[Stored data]
-------------------------

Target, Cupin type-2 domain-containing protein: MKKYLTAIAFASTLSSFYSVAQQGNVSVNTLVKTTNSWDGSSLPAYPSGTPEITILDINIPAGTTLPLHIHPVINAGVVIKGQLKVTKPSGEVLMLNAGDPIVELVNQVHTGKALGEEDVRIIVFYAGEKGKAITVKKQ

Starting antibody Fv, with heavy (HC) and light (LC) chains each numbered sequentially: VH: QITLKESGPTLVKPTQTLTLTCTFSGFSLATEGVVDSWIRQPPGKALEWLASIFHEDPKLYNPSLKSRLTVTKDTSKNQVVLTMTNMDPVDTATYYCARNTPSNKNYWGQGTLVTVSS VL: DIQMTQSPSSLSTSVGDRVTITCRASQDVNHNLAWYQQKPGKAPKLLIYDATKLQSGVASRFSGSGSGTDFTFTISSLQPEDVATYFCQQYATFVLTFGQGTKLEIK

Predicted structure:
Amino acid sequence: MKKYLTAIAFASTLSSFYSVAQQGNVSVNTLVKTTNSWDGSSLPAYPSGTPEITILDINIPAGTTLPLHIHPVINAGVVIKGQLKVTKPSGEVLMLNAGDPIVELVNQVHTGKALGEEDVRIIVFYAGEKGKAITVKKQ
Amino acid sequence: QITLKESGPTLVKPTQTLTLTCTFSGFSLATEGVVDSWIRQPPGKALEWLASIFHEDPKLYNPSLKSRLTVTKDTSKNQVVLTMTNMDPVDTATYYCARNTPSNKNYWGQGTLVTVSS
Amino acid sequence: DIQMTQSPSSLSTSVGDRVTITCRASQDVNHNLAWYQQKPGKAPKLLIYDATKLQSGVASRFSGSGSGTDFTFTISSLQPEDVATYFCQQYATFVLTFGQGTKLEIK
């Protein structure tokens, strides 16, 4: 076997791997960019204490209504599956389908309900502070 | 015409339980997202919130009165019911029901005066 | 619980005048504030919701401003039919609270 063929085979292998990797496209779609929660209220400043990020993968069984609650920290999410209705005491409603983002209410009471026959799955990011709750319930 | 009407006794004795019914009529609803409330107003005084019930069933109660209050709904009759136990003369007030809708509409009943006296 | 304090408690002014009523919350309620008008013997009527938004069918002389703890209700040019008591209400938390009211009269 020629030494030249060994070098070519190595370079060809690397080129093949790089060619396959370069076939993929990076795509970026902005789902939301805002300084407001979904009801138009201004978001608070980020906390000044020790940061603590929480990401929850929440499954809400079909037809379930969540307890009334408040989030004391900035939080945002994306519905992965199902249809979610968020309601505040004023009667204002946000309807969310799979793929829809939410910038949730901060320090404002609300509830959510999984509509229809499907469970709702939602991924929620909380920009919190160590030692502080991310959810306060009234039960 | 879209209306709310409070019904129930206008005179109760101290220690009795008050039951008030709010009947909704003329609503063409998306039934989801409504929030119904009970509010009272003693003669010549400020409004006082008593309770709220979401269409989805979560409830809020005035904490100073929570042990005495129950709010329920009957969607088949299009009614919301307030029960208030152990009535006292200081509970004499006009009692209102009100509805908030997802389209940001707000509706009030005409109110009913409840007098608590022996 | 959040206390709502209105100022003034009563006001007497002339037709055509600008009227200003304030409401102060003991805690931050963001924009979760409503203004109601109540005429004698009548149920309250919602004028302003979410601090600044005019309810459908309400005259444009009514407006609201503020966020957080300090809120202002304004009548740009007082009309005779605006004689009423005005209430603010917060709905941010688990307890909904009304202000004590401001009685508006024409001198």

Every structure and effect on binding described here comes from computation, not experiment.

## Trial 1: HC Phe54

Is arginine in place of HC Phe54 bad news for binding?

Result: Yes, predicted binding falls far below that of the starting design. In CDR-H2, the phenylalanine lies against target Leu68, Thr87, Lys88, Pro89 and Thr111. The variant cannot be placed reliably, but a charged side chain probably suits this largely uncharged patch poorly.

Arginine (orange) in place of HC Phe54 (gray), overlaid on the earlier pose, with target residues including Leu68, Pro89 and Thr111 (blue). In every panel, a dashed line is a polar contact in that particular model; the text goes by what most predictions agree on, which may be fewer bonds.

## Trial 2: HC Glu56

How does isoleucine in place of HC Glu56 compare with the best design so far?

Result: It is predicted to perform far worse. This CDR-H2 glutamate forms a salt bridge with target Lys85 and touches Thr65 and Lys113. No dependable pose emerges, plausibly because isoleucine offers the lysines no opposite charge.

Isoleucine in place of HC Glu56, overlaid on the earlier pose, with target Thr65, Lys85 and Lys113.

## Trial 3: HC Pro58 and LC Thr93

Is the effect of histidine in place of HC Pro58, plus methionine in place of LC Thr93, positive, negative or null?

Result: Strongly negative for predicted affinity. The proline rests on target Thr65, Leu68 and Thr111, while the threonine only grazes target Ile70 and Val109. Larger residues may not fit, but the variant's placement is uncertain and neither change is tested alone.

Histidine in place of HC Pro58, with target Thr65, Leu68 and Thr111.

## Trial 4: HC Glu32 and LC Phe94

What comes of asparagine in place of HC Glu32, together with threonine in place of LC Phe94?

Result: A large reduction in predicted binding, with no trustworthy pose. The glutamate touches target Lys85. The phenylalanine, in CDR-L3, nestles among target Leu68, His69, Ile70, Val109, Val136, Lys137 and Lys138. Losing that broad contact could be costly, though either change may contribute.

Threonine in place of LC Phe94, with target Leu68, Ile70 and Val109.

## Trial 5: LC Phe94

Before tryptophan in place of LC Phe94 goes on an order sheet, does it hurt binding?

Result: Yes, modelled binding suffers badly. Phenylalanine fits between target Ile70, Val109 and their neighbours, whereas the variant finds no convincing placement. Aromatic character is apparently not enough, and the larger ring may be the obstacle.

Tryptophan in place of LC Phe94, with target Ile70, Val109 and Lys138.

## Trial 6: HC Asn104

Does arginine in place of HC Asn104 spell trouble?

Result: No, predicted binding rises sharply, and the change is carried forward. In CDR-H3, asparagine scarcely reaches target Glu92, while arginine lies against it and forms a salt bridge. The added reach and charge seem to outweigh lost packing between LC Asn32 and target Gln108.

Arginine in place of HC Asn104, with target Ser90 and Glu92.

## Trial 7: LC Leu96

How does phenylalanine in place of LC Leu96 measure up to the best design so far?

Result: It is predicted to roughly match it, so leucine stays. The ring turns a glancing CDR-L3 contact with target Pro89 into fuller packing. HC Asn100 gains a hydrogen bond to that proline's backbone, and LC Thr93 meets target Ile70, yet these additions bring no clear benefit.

-------------------------

**Problem statement:** Please return the lines above that run from the line containing "Result: Yes, modelled" to the line containing "Tryptophan in place of LC Phe94, with", inclusive, exactly and with no other lines.

**Response for this exercise:**
Result: Yes, modelled binding suffers badly. Phenylalanine fits between target Ile70, Val109 and their neighbours, whereas the variant finds no convincing placement. Aromatic character is apparently not enough, and the larger ring may be the obstacle.

Tryptophan in place of LC Phe94, with target Ile70, Val109 and Lys138.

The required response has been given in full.